No wonder Rabid Rick Wagoner was talking up the chances of the new Chevrolet Silverado/GMC Sierra pickups and the Saturn Outlook/GMC Acadia crossovers. While these vehicles offer the prospect of higher profits, their market segments are heating up, driving margins down. And they only represent a fraction of GM’s lineup across its eight US brands. The fact that GM’s margins are being squeezed across the board is a far more important financial factor than the Silverado/Outlook’s potential success. With over a million unsold units on the ground, the pressure to slash prices will grow, reducing margins yet further, and continuing GM’s reputation as the K-Mart of cars.
And there's your fundamental problem: GM is not a price leader. It’s still a high cost producer selling products at a discount. Public demand for its retail products just isn’t strong enough for it to charge prices equal to Honda/Toyota/Nissan. Bottom line: GM makes little to no margin overall on its North American auto business. Not to put too fine a point on it, it’s unclear whether GM can ever make a profit in North America again.
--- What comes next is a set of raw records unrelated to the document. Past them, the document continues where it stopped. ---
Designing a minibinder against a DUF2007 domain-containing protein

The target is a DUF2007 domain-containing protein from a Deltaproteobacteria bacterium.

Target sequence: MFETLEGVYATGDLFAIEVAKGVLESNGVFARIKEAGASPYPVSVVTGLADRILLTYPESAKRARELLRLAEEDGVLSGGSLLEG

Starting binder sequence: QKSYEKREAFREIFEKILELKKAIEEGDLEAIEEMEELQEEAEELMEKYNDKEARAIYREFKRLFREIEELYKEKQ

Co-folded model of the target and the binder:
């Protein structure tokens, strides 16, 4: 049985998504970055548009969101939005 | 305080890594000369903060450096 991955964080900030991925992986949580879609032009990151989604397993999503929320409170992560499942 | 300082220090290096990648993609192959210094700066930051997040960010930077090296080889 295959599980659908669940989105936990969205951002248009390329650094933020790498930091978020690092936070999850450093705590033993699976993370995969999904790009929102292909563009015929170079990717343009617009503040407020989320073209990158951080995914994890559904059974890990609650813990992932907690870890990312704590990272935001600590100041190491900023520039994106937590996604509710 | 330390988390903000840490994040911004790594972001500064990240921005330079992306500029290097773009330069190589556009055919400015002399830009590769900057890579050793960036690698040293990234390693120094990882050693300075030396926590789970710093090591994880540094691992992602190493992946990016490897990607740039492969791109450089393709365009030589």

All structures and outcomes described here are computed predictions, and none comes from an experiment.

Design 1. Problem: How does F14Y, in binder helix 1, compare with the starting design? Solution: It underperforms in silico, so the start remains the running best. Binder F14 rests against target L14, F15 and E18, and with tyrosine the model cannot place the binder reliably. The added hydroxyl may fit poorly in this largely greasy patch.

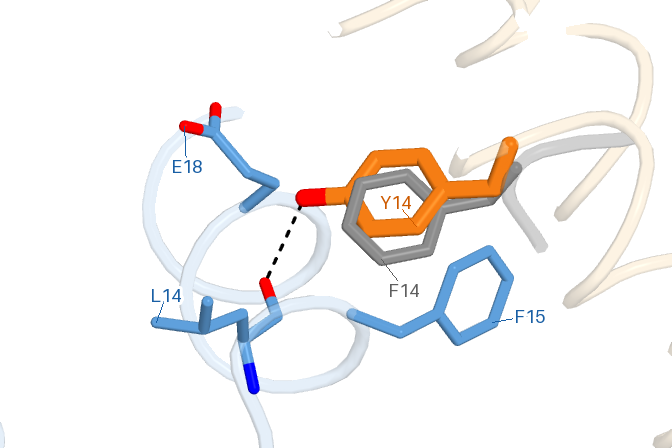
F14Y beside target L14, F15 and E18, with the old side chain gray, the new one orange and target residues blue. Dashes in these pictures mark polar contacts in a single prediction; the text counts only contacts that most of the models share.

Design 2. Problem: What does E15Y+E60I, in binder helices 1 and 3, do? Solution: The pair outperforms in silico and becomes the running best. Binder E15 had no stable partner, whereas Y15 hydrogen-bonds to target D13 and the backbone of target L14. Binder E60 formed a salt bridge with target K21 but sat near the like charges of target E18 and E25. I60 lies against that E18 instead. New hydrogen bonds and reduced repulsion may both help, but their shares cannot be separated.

As always, market share is key, and the signs are on the disastrous side of bad. Despite public pledges to reduce bulk sales, nearly 25% of GM's sales still go to fleets. Pull those sales out of the equation and GM's market share at the retail level is only about 19%, spread over eight brands. Take out employee/vendor pricing deals, and the true retail demand for GM products is less than Toyota’s.
Now consider this: GM's third-quarter North American market share slipped a percentage point compared to a year earlier. In light of Ford and DCX' falling market shares, GM’s highly-trumpeted “market share stabilization” actually means it’s losing ground to the so-called imports. That ain’t good. Conquesting sales from Ford and Chrysler is hard enough. Taking on the non-union guys over at Honda, Nissan and Toyota will be just about as hard as it sounds— if not harder.
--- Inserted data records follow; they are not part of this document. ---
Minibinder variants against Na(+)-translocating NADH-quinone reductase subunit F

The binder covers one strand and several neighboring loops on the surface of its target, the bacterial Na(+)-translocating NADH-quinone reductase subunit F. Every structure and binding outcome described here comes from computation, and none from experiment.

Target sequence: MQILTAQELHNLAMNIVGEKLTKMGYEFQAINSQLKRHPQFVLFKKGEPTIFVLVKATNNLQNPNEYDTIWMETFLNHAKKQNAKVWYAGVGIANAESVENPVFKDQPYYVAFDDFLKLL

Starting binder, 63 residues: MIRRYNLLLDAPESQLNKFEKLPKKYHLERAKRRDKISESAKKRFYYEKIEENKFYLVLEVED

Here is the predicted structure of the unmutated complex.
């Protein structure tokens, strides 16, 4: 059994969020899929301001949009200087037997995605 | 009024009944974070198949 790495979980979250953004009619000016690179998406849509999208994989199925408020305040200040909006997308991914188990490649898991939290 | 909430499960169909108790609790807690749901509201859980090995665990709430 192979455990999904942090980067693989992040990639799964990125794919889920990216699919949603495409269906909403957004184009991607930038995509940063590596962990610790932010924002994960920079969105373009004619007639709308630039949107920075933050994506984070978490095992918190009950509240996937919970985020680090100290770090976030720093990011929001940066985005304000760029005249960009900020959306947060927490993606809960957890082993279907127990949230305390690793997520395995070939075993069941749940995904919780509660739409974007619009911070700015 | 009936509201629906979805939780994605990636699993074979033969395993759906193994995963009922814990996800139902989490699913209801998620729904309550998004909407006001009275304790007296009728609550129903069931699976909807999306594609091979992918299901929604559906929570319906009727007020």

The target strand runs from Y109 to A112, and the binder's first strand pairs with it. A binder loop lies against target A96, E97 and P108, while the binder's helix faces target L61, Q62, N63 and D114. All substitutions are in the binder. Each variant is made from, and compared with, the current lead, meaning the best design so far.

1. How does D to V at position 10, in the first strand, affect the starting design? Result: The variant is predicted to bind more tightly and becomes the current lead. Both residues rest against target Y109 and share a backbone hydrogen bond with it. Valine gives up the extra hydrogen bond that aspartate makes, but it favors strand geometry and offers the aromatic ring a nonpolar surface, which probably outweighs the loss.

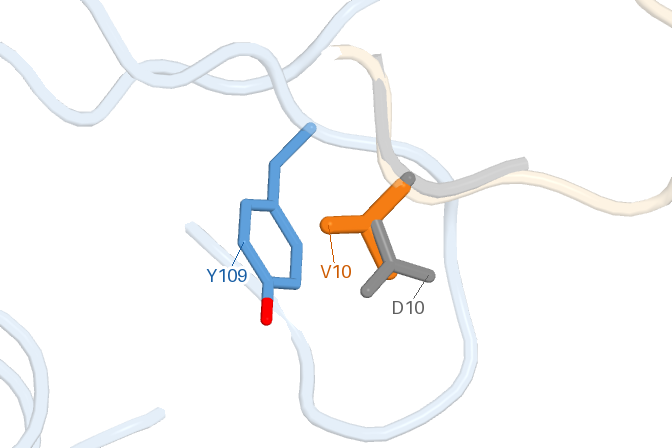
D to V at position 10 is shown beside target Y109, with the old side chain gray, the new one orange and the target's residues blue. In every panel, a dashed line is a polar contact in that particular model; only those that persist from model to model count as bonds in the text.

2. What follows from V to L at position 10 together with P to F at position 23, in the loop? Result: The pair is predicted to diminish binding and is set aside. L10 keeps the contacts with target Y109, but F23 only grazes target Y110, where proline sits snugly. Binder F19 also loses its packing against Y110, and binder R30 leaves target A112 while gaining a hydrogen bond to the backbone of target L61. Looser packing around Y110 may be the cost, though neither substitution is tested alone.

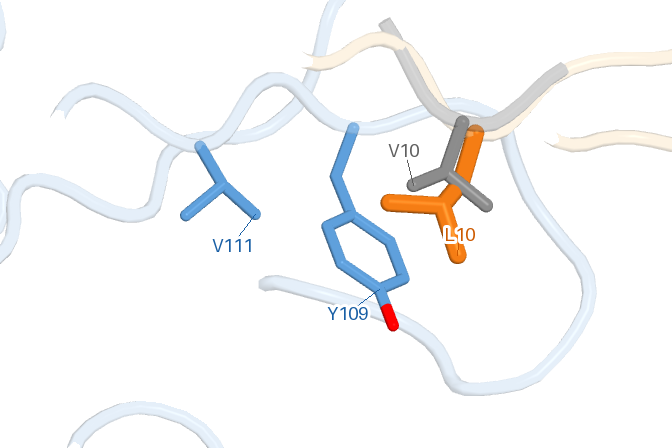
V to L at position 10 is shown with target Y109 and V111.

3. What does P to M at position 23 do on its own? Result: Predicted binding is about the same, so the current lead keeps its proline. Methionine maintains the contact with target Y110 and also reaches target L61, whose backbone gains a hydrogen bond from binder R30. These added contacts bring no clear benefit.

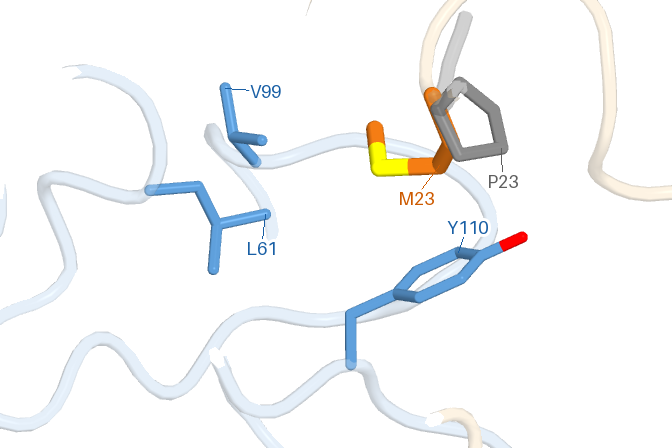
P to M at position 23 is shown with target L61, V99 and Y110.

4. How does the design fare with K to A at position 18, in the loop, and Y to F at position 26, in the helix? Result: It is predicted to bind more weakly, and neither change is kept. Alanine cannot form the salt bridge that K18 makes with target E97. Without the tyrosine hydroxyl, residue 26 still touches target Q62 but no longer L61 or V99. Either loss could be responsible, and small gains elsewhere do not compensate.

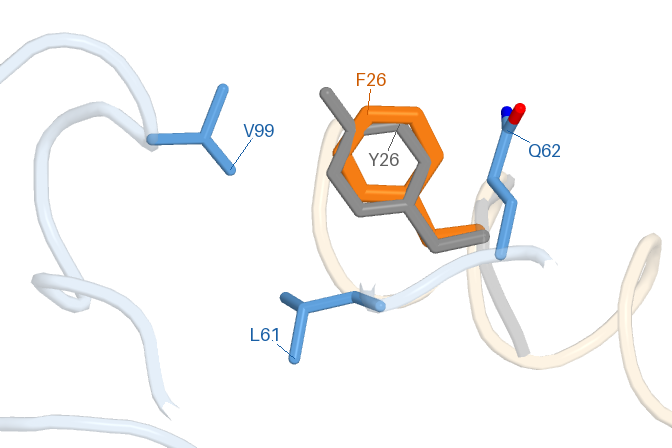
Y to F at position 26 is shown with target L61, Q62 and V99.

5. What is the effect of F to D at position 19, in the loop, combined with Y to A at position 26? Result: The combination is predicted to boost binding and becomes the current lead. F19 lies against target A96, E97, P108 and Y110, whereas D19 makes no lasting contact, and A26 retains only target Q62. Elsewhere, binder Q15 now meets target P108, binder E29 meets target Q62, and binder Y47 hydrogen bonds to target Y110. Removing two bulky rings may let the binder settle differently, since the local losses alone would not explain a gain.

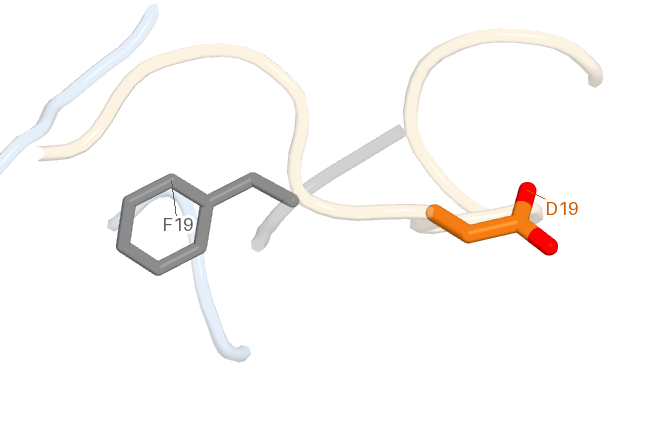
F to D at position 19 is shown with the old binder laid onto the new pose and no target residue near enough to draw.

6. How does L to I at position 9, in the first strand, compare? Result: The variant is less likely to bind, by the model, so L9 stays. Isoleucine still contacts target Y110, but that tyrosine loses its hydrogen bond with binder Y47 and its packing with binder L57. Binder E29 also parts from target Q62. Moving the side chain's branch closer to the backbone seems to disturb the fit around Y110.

GM’s balance sheet may not show this sort of mission critical information, but there’s plenty else to set off warning bells (for those who aren’t deaf to the dangers). What are we to make of the fact that GM drew on its secured line of credit in Q3, and then repaid the money? We’ve been saying for quite some time that GM’s wandering on the edges of a liquidity crisis. The sale of half of the GMAC finance unit grows more important by the day— especially considering the rapidly deteriorating asset quality of their mortgage/auto receivables. Are the loan loss reserves adequate? If not, bad things are bound to happen.
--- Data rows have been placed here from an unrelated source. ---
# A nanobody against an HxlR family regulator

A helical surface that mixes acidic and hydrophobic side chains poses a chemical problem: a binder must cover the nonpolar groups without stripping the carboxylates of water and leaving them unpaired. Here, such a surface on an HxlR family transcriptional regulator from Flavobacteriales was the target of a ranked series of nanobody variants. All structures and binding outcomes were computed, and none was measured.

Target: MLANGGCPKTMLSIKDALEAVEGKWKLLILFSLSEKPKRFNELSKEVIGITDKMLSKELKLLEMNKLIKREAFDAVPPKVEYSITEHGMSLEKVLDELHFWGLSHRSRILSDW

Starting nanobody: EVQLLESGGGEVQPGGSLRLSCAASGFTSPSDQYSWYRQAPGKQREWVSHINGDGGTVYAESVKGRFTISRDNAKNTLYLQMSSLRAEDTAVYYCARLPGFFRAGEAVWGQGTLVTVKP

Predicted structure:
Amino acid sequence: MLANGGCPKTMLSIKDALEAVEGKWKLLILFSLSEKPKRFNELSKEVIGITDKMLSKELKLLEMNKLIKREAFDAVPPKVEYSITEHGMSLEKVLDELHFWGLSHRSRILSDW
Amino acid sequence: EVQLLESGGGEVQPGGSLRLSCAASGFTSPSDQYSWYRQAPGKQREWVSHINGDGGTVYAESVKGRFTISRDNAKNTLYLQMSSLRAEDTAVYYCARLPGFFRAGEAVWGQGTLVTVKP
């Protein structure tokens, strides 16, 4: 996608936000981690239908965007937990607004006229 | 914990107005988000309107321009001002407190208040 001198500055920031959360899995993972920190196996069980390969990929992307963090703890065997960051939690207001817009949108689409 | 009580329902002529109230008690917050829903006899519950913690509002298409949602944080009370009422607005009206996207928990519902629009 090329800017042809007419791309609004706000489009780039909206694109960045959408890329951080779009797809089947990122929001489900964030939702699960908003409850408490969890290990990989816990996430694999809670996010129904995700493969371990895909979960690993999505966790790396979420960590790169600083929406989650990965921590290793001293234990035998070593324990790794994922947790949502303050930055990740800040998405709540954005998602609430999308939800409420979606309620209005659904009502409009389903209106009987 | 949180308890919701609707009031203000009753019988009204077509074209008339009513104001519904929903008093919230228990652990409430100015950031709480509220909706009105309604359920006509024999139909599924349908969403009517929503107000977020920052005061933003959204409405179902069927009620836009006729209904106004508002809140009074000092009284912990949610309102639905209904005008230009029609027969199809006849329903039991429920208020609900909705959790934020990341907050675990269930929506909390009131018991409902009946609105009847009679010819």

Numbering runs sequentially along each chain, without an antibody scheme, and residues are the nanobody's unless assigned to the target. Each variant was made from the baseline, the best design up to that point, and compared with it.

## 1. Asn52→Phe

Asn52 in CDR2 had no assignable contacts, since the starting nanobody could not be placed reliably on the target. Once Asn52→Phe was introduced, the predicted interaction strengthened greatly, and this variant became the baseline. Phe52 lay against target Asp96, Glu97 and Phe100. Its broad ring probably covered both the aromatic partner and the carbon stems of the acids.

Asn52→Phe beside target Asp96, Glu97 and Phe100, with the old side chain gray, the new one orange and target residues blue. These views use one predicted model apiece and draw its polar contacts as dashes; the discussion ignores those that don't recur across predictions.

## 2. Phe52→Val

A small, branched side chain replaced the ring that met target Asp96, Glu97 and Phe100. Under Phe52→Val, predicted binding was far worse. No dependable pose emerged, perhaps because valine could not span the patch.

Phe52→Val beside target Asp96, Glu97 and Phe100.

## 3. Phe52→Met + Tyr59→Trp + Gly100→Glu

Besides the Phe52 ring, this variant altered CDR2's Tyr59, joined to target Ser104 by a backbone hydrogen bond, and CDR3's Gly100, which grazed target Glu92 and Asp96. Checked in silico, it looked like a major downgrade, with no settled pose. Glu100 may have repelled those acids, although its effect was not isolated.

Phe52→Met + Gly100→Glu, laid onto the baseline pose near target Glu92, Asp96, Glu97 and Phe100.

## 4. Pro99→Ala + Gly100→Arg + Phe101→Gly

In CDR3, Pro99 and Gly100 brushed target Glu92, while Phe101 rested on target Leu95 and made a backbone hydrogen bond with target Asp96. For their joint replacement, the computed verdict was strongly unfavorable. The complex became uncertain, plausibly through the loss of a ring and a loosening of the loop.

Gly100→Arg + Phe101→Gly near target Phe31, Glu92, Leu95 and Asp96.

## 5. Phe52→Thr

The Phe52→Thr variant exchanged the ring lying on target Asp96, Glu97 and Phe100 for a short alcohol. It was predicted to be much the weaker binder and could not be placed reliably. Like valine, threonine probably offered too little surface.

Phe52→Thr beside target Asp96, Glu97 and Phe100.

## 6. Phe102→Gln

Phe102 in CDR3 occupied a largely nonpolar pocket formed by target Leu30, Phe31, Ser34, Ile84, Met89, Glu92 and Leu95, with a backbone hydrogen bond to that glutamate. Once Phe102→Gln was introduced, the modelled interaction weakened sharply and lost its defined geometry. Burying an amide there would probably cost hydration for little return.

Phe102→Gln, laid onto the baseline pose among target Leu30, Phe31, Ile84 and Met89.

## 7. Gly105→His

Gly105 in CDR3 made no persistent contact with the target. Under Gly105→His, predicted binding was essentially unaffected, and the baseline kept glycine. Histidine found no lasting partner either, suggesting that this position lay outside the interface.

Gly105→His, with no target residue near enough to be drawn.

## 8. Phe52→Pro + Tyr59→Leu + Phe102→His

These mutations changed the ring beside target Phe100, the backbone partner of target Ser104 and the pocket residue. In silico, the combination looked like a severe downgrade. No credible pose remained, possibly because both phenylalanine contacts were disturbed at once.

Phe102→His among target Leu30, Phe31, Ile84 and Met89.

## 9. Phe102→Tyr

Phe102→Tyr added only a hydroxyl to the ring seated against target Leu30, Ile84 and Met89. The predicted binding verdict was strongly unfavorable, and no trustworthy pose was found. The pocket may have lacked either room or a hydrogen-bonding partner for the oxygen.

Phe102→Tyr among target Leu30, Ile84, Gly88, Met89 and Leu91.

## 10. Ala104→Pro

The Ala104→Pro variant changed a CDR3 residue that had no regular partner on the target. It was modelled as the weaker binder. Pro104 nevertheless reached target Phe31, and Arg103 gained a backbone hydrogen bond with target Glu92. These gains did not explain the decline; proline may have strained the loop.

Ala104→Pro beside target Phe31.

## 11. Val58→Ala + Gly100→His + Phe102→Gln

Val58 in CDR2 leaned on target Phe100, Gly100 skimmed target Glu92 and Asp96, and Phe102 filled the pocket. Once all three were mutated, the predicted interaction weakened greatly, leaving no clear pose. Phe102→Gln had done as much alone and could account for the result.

There are other "hidden" shoals, such as the psychological impact of federal changes in the rules regarding corporate accounting for pensions and other post-employment benefits. When they kick-in in ‘07, GM will have no stockholder equity. None. While the development won’t have any cash impact, the the development will bring to light the magnitude of the liabilities facing Generous Motors. It’s a huge negative, despite being downplayed by GM’s management. And if that isn't enough to convince GM execs to break out the Prozac, UAW negotiations are set to begin…
In short, GM’s future is far from secure. Wagoner’s highly touted “turnaround” is based on the idea that GM can return to profit without changing its business basics (downsizing does not equal change). It won’t because it can’t. It no longer has the time or the money to do so. But more than that, its management doesn’t have the will. The man who does— investor Kirk Kerkorian— knows that he’d have to destroy GM to save it. If he lives long enough, one way or another, it will come to pass.